Virtualization Pro

Oct 6 2008   5:56PM GMT

VMware updates storage and SAN compatibility guides

Rick Vanover Rick Vanover Profile: Rick Vanover

On October 1, VMware posted two important documentation updates related to the storage and compatibility guides for VI3 environments. The most visible indicator is that VMware has split the compatibility guides for ESX Server 3.0.X and ESX Server 3.5 including ESX Server 3i into separate guides. Both guides are available from the VMware website as a PDF. Here are links to both the ESX Server 3.0.X and ESX Server 3.5 and 3i guides.

The support matrix for storage and SAN configuration is an absolutely critical component to planning additional storage purchases or expanding current environments. Among my small circle of peers, I have been a little critical of VMware for releasing documentation that covers ESX 3 in a blanket format. This is a big step in the right direction, as the supported environments and their functionality vary by platform which was the crux of my frustration with blanket documentation.

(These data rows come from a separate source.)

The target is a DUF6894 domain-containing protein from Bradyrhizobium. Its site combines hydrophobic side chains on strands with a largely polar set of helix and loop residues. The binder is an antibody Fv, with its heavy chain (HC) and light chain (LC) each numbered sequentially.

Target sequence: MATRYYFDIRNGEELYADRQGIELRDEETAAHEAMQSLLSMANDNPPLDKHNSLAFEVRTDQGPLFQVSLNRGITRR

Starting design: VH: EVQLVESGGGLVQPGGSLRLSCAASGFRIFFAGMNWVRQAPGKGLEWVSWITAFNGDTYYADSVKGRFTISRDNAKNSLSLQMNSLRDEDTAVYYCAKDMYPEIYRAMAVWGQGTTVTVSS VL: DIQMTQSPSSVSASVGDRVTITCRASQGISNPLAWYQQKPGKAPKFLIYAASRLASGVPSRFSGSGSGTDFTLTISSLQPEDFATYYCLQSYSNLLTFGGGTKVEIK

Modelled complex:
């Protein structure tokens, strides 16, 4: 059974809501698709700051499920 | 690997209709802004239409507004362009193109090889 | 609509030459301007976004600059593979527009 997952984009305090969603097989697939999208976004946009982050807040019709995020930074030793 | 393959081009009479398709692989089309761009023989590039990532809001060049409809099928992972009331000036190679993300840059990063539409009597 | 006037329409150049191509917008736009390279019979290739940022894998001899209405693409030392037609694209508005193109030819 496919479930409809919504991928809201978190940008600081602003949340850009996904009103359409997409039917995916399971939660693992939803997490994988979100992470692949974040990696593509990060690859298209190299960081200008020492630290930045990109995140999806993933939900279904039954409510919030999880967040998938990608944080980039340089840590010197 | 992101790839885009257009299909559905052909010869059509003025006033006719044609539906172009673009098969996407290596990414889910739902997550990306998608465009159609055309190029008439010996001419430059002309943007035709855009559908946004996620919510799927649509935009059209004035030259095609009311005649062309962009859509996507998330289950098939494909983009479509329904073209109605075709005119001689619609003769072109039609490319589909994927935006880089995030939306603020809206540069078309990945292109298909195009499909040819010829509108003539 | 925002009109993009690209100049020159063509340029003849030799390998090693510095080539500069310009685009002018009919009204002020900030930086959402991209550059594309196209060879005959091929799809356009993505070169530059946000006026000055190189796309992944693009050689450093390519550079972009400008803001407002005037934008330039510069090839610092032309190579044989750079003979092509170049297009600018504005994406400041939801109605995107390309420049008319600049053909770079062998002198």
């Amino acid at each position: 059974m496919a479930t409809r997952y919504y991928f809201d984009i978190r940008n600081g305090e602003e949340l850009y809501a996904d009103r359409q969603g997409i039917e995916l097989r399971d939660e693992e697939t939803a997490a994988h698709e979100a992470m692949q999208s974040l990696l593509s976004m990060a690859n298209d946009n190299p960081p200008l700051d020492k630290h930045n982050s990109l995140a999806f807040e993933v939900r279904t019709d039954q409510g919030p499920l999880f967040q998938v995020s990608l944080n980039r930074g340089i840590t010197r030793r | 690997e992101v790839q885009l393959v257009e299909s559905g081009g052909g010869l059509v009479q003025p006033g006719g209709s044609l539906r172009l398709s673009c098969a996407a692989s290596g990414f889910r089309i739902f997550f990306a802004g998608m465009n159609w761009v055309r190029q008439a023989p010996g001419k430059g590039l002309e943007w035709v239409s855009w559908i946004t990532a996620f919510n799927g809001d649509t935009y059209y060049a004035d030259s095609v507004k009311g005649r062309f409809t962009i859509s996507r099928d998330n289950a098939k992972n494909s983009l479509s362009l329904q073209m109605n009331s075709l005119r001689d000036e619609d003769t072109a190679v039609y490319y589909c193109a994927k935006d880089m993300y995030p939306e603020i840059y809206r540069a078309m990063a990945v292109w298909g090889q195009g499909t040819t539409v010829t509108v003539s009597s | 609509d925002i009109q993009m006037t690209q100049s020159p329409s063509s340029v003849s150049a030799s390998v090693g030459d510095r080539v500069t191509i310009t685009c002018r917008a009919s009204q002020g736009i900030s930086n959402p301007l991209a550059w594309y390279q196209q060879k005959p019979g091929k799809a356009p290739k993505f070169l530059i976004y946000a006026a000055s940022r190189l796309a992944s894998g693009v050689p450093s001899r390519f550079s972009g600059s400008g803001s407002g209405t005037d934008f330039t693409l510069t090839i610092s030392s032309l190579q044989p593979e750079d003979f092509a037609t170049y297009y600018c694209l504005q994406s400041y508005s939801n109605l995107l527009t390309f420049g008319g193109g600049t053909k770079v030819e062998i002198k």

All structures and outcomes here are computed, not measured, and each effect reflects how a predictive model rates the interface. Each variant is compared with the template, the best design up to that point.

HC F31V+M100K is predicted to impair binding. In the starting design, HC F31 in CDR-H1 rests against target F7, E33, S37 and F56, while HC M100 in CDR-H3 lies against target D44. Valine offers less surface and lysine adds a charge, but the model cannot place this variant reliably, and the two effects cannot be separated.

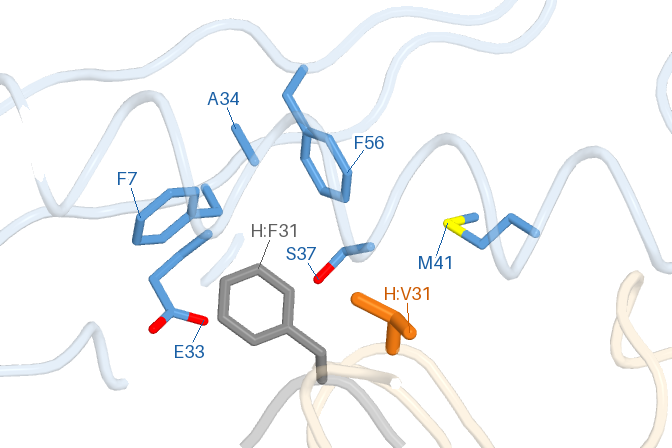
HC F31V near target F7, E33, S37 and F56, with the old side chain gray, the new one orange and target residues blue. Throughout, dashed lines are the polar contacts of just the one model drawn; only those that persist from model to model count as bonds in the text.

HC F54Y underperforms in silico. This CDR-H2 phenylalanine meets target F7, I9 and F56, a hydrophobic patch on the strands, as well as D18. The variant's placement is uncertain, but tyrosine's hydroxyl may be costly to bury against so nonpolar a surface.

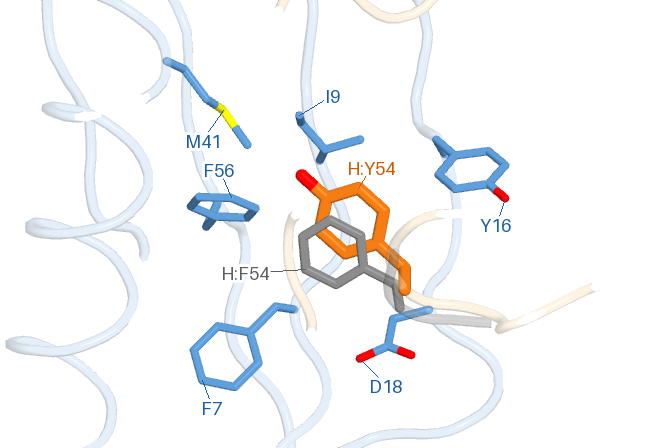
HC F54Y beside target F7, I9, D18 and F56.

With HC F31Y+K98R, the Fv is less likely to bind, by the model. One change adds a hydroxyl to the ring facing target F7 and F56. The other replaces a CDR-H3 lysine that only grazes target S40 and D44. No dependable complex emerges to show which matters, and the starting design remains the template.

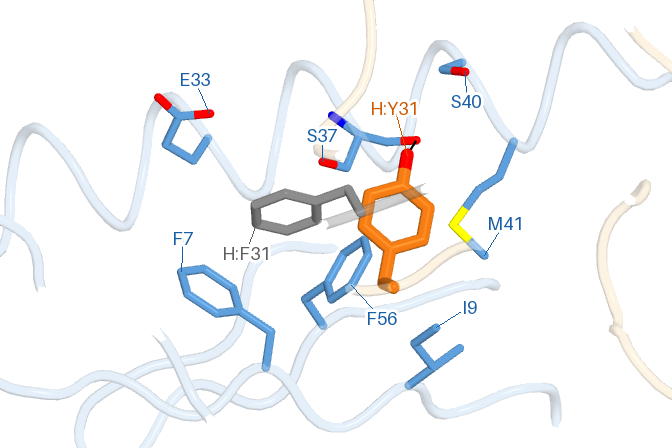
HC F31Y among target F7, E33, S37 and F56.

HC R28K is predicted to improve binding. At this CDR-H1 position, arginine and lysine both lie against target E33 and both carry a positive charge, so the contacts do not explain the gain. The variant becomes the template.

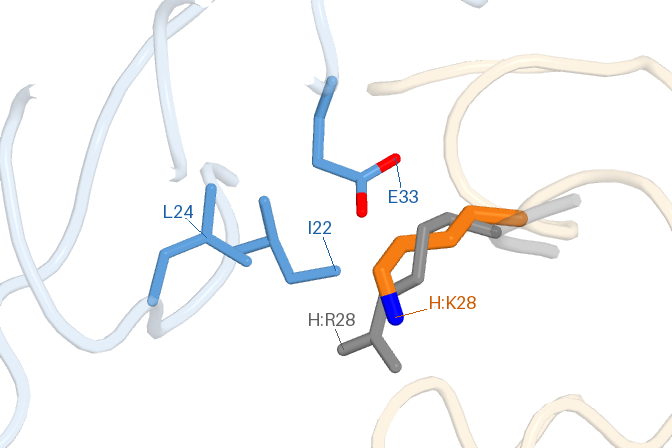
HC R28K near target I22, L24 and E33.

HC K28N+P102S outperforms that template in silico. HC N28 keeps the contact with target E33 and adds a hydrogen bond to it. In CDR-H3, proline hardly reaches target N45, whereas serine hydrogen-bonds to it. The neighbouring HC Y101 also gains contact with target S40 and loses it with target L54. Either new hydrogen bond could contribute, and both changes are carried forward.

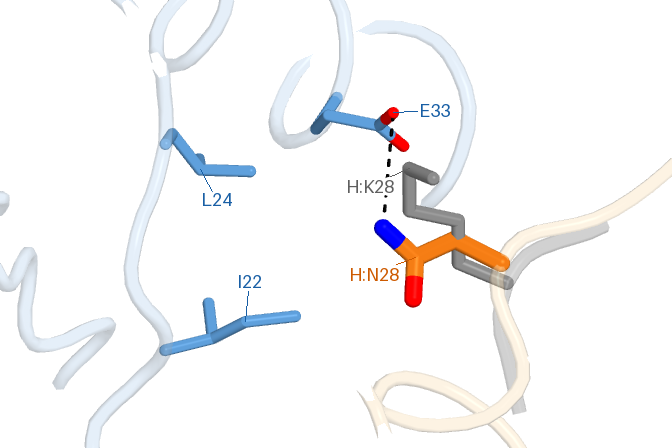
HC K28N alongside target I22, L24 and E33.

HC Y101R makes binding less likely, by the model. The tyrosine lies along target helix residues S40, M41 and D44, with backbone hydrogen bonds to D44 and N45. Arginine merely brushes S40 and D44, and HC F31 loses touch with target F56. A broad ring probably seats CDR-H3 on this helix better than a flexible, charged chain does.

This split in documentation is likely due to ESX 3i and Storage VMotion related supported environments. At first glance at the two guides they seem similar, but the following was taken from the 3.5 and 3i guide:

You will note that this guide is sparsely populated at present. The reason for this is that storage arrays require re-certification for ESX Server 3.5 and ESX Server3i, and while many re-certifications are in process or planned, relatively few have been fully completed to date. In contrast, servers and I/O devices do not require re-certification.

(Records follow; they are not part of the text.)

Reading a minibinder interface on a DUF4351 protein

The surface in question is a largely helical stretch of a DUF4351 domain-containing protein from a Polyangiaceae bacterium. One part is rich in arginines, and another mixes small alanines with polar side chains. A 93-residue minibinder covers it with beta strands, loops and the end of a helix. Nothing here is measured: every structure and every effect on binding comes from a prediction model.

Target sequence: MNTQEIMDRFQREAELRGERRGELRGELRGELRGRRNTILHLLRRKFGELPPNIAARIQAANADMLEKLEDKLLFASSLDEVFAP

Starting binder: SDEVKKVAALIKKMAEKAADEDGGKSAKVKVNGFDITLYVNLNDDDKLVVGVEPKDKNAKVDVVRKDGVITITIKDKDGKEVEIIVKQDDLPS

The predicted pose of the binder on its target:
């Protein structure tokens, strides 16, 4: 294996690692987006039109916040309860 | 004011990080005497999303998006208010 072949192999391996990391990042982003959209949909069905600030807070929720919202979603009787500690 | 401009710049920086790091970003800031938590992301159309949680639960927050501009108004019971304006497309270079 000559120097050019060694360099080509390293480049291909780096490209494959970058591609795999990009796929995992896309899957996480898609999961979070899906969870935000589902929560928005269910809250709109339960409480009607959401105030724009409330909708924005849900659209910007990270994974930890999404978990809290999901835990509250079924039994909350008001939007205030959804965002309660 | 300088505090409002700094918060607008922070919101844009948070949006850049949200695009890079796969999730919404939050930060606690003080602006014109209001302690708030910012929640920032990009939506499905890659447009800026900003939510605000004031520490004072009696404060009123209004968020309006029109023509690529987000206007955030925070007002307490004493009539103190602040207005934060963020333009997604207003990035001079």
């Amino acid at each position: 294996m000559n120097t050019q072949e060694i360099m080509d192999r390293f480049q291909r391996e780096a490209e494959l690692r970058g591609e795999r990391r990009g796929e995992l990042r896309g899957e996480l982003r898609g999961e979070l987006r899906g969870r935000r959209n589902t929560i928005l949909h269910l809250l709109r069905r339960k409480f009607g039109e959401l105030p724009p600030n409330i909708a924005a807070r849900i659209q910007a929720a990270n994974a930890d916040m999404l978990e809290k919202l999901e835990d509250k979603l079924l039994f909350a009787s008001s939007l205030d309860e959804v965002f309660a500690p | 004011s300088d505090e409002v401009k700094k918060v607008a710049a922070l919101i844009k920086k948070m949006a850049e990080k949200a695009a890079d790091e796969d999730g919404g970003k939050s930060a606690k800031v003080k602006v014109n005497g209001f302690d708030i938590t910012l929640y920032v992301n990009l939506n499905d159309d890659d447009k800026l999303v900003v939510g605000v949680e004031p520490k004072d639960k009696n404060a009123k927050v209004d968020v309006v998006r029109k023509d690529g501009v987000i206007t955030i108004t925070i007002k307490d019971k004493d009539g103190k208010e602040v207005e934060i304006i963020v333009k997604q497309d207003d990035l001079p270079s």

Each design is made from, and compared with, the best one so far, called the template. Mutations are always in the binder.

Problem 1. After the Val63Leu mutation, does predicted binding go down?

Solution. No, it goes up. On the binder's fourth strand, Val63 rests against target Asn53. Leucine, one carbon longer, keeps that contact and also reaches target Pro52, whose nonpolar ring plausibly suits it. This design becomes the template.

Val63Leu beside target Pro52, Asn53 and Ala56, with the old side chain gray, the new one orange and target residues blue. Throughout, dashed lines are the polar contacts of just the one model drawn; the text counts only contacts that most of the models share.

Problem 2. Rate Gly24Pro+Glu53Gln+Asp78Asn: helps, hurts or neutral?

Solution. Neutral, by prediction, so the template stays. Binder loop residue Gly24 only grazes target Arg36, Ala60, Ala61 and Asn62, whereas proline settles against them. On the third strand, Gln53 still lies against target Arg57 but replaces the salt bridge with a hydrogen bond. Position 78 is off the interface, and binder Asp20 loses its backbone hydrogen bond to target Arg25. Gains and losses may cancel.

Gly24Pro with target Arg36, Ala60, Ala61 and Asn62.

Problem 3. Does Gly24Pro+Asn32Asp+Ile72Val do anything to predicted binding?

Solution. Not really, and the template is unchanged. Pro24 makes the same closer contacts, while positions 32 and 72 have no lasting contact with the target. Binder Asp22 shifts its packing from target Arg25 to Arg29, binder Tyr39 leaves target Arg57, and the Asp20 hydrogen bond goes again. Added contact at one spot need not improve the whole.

While this is somewhat of a surprise for a nearly 11-month-old product line, I still welcome the split documentation. Be sure to check these guides when making storage related infrastructure decisions, as they change frequently and based on the excerpt above should be updated. VMware’s supported configurations for storage are important to not only deliver a solution that works as expected, but to lay the framework for the virtual machine file system or VMFS, which I touched on during a prior blog post of why the proprietary drivers are important.